Everything you need to know about Uranus

Seventh planet from the Sun, third-largest and fourth most massive in the solar system. Uranus was the first planet to be discovered by telescope

Four times the size of Earth and capable of containing 63 Earths inside it (it is only 14.5 times as dense, however, as it is a gas giant), Uranus is the third largest and forth most massive planet in our solar system. Appearing calm and pale blue when imaged, Uranus has a complex ring system and a total of 27 moons orbiting its gaseous, cloudy main body. Due to its distance from the Sun the temperature at the cloud-top layer of the planet drops to -214°C and because of its massive distance from Earth it appears incredibly dim when viewed, a factor that led to it not being recognised as a planet until 1781 by astronomer William Herschel.


Uranus’s blue colour is caused by the absorption of the incoming sunlight’s red wavelengths by methane-ice clouds. The action of the ultraviolet sunlight on the methane produces haze particles, and these hide the lower atmosphere, giving the planet its calm appearance. However, beneath this calm façade the planet is constantly changing with huge ammonia and water clouds carried around the planet by its high winds (up to 560mph) and the planet’s rotation. Uranus radiates what little heat it absorbs from the Sun and has an unusually cold core.


Uranus’s 11 rings are tilted on their side when viewed from Earth and they extend out from 12,500 to 25,600km from the planet. They are widely separated and incredibly narrow too, meaning that the system has more gap than ring. All but the inner and outer rings are between 1km and 13km wide, and all are less than 15km in height. The rings consist of a mixture of dust particles, rocks and charcoal-dark pieces of carbon-rich material. The Kuiper Airborne Observatory discovered the first five of Uranus’s rings in 1977.


Uranus consists of three distinct sections, an atmosphere of hydrogen, helium and other gases, an inner layer of water, methane and ammonia ices, and a small core consisting of rock and ice. Electric currents within its icy layer are postulated by astronomers to generate Uranus’s magnetic field, which is offset by 58.6° from the planet’s spin axis.
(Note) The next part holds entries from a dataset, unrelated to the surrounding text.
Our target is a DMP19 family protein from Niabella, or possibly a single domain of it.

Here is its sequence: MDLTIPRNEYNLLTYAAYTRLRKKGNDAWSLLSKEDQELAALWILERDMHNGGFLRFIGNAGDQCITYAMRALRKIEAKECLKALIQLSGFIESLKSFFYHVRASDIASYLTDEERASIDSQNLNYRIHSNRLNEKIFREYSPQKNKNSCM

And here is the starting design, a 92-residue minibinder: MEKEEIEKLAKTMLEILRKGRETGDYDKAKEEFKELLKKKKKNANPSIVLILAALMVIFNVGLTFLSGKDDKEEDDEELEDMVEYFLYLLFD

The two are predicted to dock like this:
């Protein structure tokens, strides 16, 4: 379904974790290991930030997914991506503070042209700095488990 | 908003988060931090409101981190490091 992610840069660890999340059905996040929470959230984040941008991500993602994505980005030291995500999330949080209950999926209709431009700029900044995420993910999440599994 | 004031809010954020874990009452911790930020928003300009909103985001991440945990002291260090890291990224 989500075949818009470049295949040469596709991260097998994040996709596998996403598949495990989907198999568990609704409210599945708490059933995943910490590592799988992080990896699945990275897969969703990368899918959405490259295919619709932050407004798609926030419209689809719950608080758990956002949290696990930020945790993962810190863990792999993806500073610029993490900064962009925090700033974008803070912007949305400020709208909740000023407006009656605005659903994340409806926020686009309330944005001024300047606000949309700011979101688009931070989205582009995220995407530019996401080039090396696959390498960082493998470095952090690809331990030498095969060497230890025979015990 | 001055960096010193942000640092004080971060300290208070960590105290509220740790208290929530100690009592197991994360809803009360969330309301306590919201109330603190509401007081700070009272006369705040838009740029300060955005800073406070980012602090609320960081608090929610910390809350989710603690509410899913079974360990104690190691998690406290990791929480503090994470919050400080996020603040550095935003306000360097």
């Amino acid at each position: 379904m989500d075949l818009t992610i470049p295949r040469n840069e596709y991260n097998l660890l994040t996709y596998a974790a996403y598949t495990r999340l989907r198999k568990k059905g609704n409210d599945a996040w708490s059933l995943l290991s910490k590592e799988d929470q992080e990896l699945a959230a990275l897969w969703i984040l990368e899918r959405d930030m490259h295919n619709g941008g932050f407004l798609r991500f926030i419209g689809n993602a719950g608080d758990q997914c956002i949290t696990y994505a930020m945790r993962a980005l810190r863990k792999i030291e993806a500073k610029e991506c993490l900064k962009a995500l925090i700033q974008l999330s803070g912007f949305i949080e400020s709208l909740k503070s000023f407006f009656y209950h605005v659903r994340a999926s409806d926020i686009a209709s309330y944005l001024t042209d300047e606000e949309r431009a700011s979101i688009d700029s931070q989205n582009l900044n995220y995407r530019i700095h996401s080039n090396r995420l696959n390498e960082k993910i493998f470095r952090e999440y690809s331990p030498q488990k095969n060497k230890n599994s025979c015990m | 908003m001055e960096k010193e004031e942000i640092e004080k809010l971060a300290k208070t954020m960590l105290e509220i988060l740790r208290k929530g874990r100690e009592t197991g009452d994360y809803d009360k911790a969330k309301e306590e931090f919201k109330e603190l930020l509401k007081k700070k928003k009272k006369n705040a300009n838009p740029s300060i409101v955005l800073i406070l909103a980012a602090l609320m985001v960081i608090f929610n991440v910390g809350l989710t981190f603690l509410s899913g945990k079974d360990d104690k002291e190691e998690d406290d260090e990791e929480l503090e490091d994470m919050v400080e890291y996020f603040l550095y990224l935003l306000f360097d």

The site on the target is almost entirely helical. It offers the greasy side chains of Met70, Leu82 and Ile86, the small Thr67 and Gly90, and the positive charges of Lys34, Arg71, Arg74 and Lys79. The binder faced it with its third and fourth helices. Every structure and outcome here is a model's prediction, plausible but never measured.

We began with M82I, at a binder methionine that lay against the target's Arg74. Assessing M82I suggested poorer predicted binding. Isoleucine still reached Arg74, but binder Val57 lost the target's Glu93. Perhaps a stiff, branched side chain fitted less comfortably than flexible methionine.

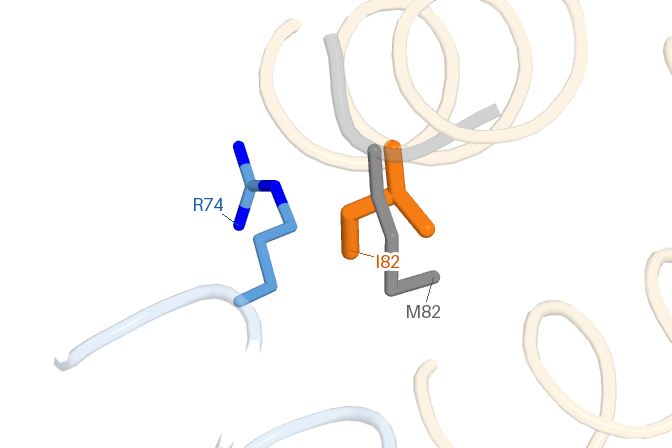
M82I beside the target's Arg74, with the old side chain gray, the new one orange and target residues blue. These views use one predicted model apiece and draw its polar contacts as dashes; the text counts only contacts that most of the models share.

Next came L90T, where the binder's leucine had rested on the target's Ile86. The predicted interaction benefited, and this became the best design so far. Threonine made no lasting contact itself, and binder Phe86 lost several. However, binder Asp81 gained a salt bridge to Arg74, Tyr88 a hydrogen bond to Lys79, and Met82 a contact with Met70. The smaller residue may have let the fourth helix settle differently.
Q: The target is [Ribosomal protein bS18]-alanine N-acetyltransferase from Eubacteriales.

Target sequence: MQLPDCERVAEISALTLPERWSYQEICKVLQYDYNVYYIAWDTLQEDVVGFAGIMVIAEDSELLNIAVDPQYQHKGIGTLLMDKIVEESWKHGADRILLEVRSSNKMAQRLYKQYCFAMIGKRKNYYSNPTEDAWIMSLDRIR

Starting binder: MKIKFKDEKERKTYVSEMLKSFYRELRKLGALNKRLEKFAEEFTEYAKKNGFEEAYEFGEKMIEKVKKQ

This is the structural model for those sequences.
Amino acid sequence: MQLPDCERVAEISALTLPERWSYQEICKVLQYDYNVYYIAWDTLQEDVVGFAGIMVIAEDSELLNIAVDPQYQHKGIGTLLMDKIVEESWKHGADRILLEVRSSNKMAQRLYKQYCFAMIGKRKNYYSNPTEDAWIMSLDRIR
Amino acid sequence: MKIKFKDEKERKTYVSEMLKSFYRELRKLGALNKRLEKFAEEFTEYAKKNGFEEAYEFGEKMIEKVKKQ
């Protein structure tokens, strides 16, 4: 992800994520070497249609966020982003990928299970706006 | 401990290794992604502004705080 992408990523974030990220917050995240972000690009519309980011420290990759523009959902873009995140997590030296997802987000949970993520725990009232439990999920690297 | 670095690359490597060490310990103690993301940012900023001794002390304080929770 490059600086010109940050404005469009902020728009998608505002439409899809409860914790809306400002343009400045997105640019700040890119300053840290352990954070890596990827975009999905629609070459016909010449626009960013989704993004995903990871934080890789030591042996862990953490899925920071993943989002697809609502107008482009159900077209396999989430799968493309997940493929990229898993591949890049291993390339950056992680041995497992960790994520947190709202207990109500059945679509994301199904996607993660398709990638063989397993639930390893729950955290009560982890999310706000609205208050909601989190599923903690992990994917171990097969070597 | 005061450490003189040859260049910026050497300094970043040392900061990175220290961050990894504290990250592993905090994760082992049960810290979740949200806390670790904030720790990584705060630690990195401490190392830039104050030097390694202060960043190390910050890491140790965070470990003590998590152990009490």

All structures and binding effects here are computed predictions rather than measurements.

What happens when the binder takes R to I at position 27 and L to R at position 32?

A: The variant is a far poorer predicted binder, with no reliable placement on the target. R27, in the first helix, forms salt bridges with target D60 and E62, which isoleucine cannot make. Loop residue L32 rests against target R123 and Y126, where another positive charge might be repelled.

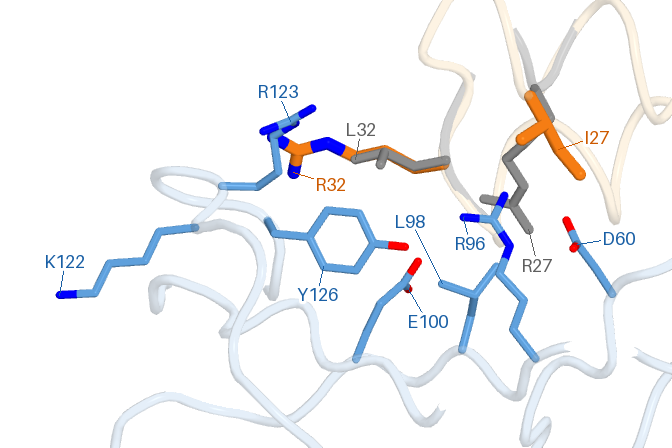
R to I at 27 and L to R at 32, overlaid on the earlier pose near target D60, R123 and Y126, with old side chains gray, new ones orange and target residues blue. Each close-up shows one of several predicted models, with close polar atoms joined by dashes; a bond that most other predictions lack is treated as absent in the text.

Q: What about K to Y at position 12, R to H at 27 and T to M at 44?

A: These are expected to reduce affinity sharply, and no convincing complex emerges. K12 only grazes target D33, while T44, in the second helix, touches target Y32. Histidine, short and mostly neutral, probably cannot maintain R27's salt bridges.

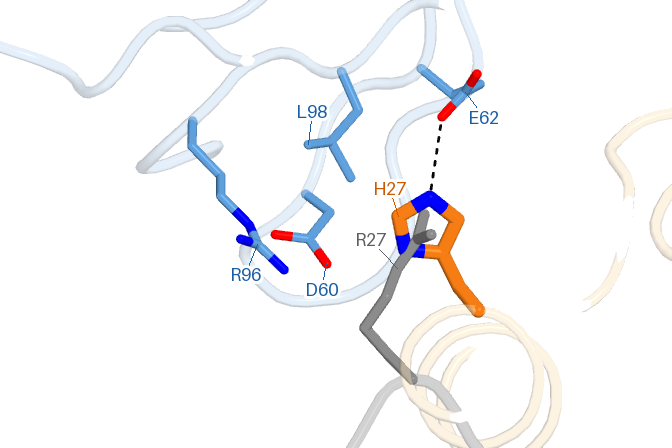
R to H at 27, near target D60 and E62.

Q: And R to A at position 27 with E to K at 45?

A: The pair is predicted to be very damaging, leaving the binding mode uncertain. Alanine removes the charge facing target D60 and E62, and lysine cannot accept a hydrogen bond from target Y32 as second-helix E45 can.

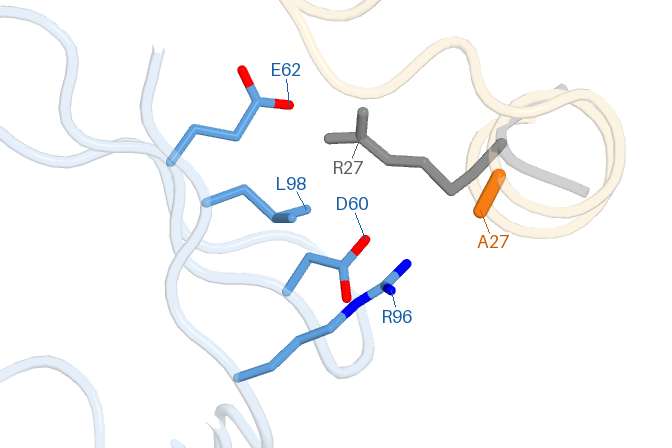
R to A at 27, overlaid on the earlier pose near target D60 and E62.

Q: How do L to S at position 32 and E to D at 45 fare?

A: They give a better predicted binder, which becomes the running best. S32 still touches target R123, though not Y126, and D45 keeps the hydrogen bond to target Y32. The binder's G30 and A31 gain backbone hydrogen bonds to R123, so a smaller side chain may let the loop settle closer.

Its large layers of gaseous hydrogen and constantly shifting methane and ammonia ices account for the planet’s low mass compared to its volume.


Uranus takes 84 Earth years to complete a single orbit around the Sun, through which it is permanently tilted on its side by 98° – a factor probably caused by a planetary-sized collision while it was still young. Due to its sideways positioning each of the planet’s poles points to the Sun for 21 years at a time, meaning that while one pole will receive continuous sunlight, the other will receive continuous darkness. The strength of the sunlight that Uranus receives on its orbit is 0.25 per cent of that which is received on Earth. There is a difference of 186 million kilometres between Uranus’s aphelion (furthest point on an orbit from the Sun) and perihelion (closest point on an orbit from the Sun).